Action item » In the data that follows, every line containing the word "ranks" should be returned.

────────────────────

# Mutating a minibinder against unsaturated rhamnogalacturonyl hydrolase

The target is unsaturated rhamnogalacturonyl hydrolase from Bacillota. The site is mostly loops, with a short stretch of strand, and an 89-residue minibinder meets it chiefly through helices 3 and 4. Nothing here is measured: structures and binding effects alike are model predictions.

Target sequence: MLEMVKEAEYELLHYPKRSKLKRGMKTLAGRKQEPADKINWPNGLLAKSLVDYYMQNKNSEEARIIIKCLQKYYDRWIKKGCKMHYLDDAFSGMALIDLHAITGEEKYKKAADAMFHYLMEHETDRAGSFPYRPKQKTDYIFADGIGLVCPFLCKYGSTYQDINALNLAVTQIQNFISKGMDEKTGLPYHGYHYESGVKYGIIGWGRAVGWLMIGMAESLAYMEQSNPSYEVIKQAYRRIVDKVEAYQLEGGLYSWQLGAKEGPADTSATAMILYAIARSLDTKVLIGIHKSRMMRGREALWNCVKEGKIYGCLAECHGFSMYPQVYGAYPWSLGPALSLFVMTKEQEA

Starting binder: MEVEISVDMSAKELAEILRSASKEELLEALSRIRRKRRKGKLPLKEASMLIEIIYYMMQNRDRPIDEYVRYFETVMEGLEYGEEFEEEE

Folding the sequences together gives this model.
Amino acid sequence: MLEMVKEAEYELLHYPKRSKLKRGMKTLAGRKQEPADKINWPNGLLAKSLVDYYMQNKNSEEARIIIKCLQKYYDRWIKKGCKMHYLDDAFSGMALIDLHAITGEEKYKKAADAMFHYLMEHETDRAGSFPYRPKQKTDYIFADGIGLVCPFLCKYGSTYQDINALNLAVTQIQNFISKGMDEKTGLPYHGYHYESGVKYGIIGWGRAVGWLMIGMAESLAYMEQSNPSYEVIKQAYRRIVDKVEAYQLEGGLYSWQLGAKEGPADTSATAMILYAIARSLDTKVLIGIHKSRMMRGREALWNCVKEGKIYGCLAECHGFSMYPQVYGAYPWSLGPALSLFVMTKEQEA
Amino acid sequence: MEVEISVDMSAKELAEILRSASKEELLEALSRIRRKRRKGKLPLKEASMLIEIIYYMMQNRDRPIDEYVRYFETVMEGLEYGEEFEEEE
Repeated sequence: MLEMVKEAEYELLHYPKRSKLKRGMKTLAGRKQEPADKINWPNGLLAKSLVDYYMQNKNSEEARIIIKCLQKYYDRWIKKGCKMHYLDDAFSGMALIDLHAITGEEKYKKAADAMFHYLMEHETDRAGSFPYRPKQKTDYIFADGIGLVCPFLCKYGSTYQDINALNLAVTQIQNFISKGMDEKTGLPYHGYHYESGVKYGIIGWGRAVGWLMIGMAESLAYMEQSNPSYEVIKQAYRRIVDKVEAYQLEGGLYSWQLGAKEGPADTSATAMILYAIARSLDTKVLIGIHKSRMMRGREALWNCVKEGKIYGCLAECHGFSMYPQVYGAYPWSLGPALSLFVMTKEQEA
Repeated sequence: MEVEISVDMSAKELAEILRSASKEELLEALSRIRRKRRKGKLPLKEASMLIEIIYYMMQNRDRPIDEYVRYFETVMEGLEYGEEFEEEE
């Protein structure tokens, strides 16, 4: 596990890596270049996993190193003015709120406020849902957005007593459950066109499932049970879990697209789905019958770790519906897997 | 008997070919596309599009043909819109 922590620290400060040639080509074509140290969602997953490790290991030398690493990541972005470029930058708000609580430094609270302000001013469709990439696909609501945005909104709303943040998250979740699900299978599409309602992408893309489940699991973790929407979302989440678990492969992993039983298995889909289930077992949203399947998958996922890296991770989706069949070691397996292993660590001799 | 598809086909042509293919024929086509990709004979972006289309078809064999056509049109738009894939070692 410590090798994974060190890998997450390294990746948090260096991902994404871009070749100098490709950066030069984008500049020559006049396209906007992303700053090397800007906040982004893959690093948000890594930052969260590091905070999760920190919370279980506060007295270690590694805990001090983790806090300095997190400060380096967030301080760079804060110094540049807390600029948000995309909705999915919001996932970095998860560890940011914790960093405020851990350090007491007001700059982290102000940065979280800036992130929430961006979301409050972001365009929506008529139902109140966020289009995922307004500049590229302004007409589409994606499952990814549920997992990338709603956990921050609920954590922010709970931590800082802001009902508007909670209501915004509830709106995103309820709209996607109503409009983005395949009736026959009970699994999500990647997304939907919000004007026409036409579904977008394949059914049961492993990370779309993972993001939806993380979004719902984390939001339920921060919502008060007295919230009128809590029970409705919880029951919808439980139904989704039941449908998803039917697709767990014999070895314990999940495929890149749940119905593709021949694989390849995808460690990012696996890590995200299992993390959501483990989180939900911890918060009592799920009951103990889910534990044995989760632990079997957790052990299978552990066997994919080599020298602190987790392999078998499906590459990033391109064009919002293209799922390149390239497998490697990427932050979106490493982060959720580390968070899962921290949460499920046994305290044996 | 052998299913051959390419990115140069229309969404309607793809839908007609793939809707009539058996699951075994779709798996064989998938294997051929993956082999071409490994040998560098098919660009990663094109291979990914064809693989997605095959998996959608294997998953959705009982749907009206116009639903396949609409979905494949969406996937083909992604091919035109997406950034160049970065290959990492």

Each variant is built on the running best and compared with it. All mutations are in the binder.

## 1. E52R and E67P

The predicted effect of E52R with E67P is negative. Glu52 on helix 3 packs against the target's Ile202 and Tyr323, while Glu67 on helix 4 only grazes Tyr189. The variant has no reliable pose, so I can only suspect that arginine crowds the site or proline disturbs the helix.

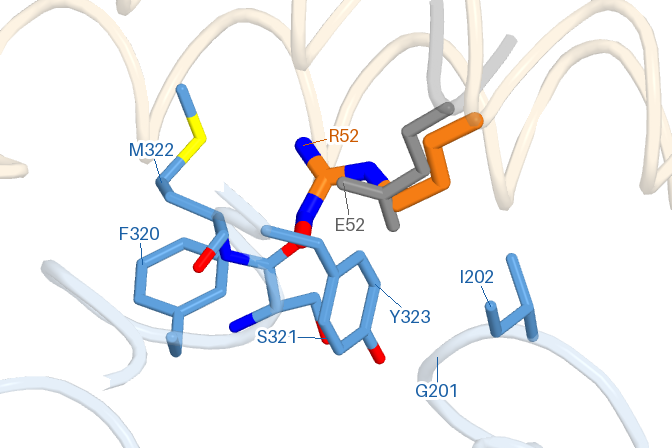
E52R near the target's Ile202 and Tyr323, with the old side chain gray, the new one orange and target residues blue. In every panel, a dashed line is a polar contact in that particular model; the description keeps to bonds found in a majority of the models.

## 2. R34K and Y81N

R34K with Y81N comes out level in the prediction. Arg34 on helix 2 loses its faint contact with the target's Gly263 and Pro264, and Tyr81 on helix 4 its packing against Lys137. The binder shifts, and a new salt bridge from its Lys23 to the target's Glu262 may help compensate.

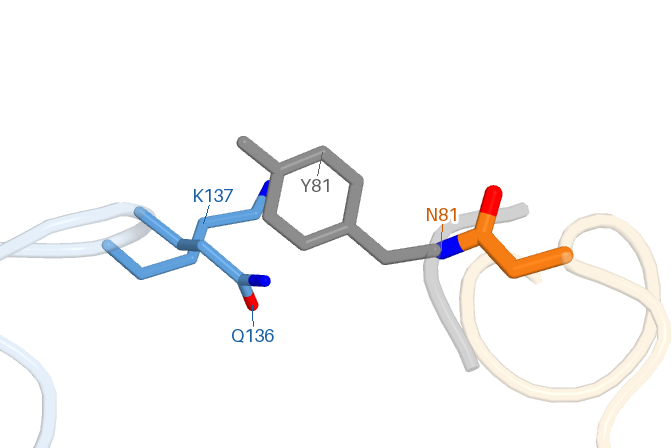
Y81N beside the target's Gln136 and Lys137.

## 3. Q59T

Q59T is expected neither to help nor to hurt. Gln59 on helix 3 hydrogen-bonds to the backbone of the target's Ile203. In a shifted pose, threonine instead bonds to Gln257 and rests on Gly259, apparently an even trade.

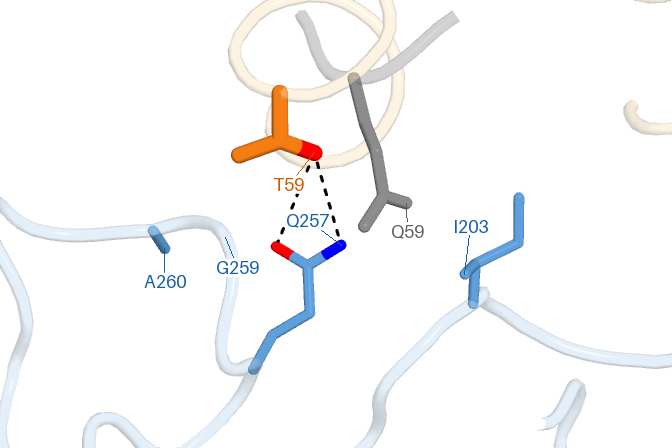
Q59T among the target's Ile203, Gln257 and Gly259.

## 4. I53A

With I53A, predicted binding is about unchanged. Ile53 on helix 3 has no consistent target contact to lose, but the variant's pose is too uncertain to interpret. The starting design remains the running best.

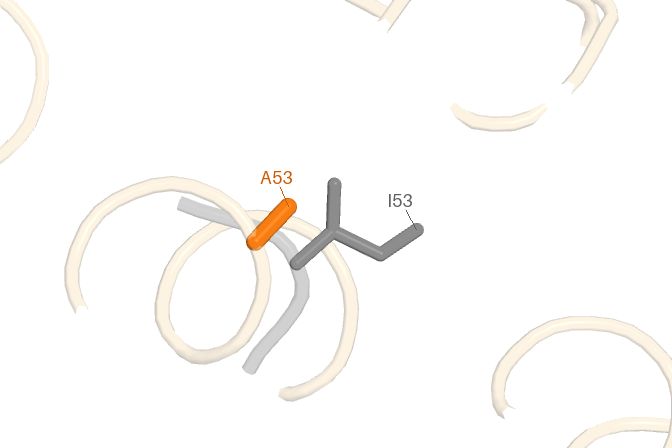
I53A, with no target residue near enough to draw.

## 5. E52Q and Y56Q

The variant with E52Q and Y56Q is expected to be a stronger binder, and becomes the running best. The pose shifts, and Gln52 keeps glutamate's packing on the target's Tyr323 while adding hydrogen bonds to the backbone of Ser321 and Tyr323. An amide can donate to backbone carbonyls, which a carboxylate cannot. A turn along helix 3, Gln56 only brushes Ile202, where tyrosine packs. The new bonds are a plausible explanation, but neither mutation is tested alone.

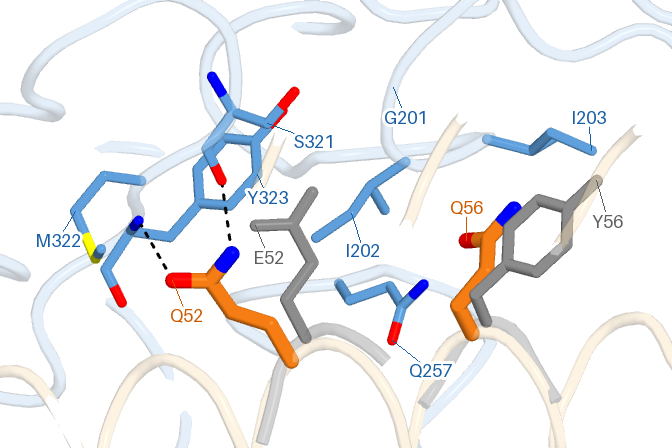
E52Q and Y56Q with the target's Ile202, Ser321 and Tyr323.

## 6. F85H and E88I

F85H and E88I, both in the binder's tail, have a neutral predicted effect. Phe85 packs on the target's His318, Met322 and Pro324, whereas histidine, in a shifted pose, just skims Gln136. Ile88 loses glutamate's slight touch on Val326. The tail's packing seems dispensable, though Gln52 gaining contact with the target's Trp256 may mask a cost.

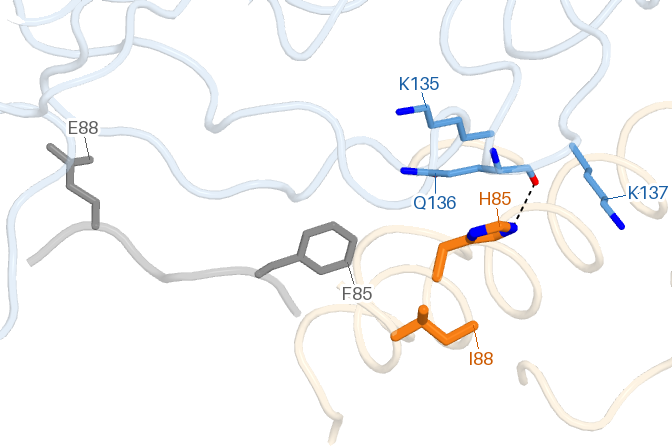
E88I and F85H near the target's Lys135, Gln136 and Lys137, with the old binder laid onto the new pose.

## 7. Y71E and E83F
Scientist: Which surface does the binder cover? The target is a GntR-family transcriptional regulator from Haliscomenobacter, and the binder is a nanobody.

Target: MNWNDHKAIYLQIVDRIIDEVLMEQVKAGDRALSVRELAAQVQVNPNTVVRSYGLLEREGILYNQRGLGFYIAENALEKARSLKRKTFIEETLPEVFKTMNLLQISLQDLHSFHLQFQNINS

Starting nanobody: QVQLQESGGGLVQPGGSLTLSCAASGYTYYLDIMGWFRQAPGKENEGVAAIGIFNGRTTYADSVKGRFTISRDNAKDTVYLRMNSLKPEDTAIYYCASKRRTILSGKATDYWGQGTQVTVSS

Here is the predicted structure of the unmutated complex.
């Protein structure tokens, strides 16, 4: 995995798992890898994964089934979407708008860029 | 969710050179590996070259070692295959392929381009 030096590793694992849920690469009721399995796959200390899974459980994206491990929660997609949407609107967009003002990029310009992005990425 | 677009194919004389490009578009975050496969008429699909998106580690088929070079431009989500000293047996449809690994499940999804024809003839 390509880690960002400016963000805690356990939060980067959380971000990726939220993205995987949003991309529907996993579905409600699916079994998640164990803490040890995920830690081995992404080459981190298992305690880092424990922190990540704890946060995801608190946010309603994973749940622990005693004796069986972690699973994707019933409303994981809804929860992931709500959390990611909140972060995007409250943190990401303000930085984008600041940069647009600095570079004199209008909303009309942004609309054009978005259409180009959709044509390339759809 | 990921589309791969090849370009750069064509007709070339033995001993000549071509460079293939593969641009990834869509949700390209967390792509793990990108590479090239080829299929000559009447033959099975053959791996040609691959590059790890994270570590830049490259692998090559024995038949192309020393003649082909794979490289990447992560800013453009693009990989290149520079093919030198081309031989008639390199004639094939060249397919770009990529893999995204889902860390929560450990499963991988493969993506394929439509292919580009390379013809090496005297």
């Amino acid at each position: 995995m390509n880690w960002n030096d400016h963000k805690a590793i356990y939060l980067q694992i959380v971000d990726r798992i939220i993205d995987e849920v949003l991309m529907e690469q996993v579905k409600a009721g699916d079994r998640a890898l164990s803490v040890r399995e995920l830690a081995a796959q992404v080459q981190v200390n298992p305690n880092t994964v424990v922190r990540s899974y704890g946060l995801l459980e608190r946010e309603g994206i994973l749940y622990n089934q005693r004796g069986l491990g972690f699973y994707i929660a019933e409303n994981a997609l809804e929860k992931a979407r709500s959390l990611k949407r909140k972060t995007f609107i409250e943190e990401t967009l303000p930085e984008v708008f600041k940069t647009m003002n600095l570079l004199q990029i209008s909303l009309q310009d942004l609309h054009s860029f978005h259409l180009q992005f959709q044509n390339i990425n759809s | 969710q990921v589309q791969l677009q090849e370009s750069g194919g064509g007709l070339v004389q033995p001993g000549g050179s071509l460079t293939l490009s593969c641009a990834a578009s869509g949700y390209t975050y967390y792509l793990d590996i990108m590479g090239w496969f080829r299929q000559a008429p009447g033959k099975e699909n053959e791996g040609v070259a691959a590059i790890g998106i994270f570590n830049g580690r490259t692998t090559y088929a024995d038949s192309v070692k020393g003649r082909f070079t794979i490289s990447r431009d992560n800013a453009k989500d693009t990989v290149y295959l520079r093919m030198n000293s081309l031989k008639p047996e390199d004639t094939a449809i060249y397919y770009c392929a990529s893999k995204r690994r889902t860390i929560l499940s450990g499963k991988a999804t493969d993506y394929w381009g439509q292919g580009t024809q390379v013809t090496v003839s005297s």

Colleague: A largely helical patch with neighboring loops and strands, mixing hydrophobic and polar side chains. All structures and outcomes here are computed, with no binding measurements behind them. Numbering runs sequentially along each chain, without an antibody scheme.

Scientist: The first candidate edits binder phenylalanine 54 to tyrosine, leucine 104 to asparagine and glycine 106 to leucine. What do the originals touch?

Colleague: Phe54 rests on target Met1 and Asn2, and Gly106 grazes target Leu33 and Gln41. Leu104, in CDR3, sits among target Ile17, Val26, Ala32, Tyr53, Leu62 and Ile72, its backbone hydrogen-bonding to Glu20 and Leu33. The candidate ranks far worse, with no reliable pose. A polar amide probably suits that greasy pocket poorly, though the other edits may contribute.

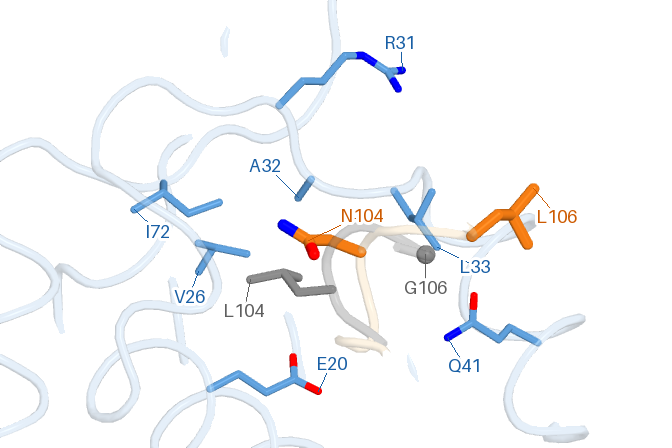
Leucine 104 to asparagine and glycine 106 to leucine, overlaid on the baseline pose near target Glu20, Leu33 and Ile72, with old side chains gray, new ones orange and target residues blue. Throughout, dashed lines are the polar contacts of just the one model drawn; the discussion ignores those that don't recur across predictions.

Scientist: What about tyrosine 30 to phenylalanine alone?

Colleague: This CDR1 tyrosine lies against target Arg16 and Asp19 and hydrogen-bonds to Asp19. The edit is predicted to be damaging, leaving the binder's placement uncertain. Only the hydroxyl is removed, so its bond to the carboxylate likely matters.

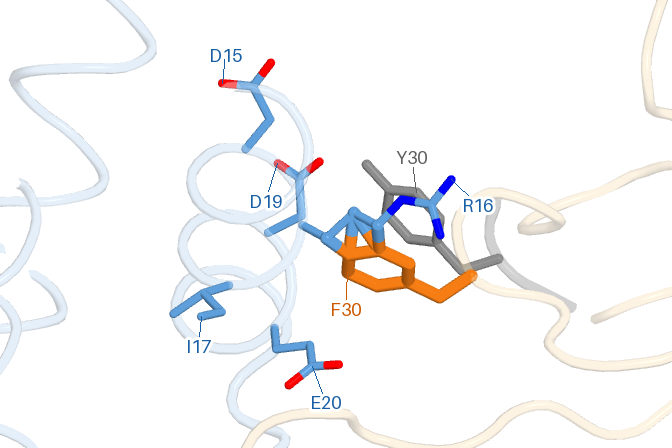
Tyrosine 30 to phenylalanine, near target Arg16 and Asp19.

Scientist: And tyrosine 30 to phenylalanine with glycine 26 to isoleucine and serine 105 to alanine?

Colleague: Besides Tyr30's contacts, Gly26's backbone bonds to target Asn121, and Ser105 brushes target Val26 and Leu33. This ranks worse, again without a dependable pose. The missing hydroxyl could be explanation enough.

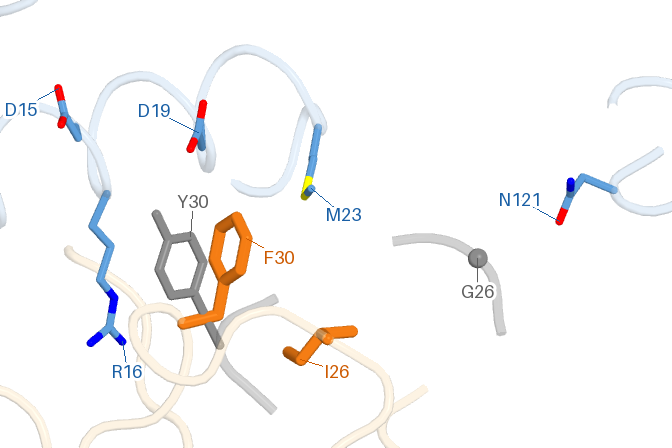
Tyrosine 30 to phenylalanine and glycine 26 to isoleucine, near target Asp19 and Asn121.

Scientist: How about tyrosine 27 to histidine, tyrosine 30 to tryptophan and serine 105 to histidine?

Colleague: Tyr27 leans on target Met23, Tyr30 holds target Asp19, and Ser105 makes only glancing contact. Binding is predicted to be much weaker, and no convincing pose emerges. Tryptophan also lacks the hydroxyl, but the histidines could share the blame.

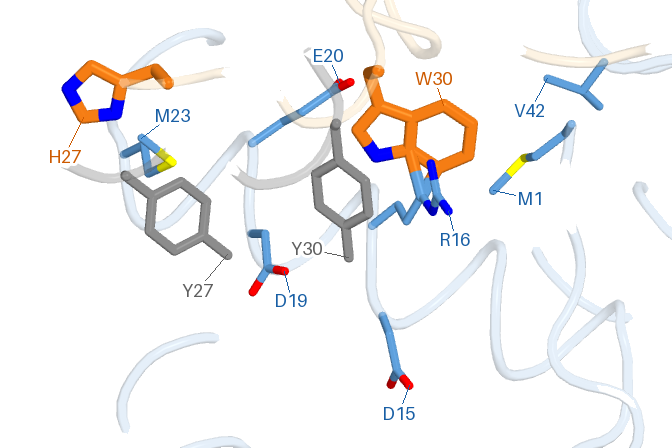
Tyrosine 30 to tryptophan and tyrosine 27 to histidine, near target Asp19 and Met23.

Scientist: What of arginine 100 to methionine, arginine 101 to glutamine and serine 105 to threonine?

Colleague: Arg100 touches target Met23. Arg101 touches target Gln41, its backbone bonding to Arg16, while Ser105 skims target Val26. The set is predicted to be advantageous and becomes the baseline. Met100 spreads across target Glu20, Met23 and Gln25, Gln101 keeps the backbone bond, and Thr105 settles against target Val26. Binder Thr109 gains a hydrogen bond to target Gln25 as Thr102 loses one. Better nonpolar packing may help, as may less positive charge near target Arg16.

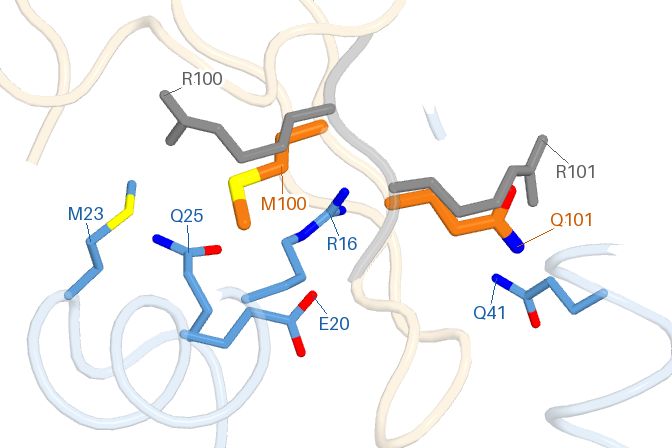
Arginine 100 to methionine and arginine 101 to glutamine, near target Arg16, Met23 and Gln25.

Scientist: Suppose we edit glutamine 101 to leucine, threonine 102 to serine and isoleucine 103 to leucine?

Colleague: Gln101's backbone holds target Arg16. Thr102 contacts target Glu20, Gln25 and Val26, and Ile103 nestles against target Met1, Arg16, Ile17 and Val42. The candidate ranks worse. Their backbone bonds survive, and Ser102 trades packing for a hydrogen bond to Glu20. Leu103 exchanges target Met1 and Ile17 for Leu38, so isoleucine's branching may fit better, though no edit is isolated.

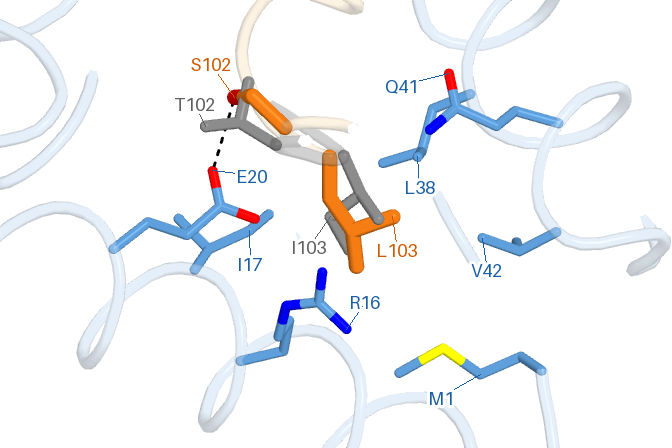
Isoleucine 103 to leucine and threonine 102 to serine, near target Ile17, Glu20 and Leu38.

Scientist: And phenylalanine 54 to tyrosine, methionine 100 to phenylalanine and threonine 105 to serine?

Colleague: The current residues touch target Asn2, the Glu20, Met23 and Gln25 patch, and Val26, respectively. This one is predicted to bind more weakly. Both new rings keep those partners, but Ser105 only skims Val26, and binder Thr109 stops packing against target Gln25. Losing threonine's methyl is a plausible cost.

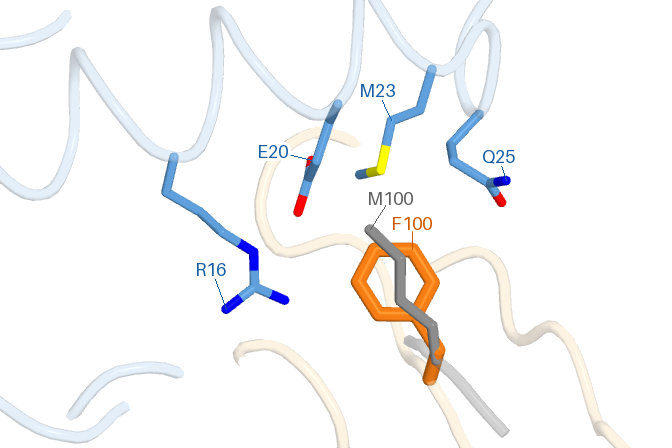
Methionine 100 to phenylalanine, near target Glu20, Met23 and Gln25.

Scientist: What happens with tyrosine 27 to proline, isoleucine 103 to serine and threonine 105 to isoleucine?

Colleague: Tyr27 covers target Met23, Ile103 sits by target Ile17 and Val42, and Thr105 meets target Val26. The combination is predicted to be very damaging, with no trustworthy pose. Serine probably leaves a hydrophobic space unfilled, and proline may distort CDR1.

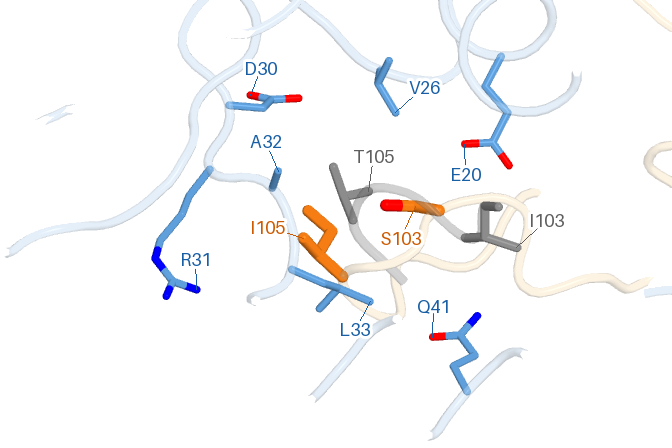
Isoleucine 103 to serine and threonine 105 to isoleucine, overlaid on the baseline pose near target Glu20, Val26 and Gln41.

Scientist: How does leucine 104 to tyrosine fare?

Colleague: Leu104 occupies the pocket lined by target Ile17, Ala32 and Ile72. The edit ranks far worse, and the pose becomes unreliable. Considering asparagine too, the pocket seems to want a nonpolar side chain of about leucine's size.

────────────────────

Answer space »
Colleague: Phe54 rests on target Met1 and Asn2, and Gly106 grazes target Leu33 and Gln41. Leu104, in CDR3, sits among target Ile17, Val26, Ala32, Tyr53, Leu62 and Ile72, its backbone hydrogen-bonding to Glu20 and Leu33. The candidate ranks far worse, with no reliable pose. A polar amide probably suits that greasy pocket poorly, though the other edits may contribute.
Colleague: Besides Tyr30's contacts, Gly26's backbone bonds to target Asn121, and Ser105 brushes target Val26 and Leu33. This ranks worse, again without a dependable pose. The missing hydroxyl could be explanation enough.
Colleague: Gln101's backbone holds target Arg16. Thr102 contacts target Glu20, Gln25 and Val26, and Ile103 nestles against target Met1, Arg16, Ile17 and Val42. The candidate ranks worse. Their backbone bonds survive, and Ser102 trades packing for a hydrogen bond to Glu20. Leu103 exchanges target Met1 and Ile17 for Leu38, so isoleucine's branching may fit better, though no edit is isolated.
Colleague: Leu104 occupies the pocket lined by target Ile17, Ala32 and Ile72. The edit ranks far worse, and the pose becomes unreliable. Considering asparagine too, the pocket seems to want a nonpolar side chain of about leucine's size.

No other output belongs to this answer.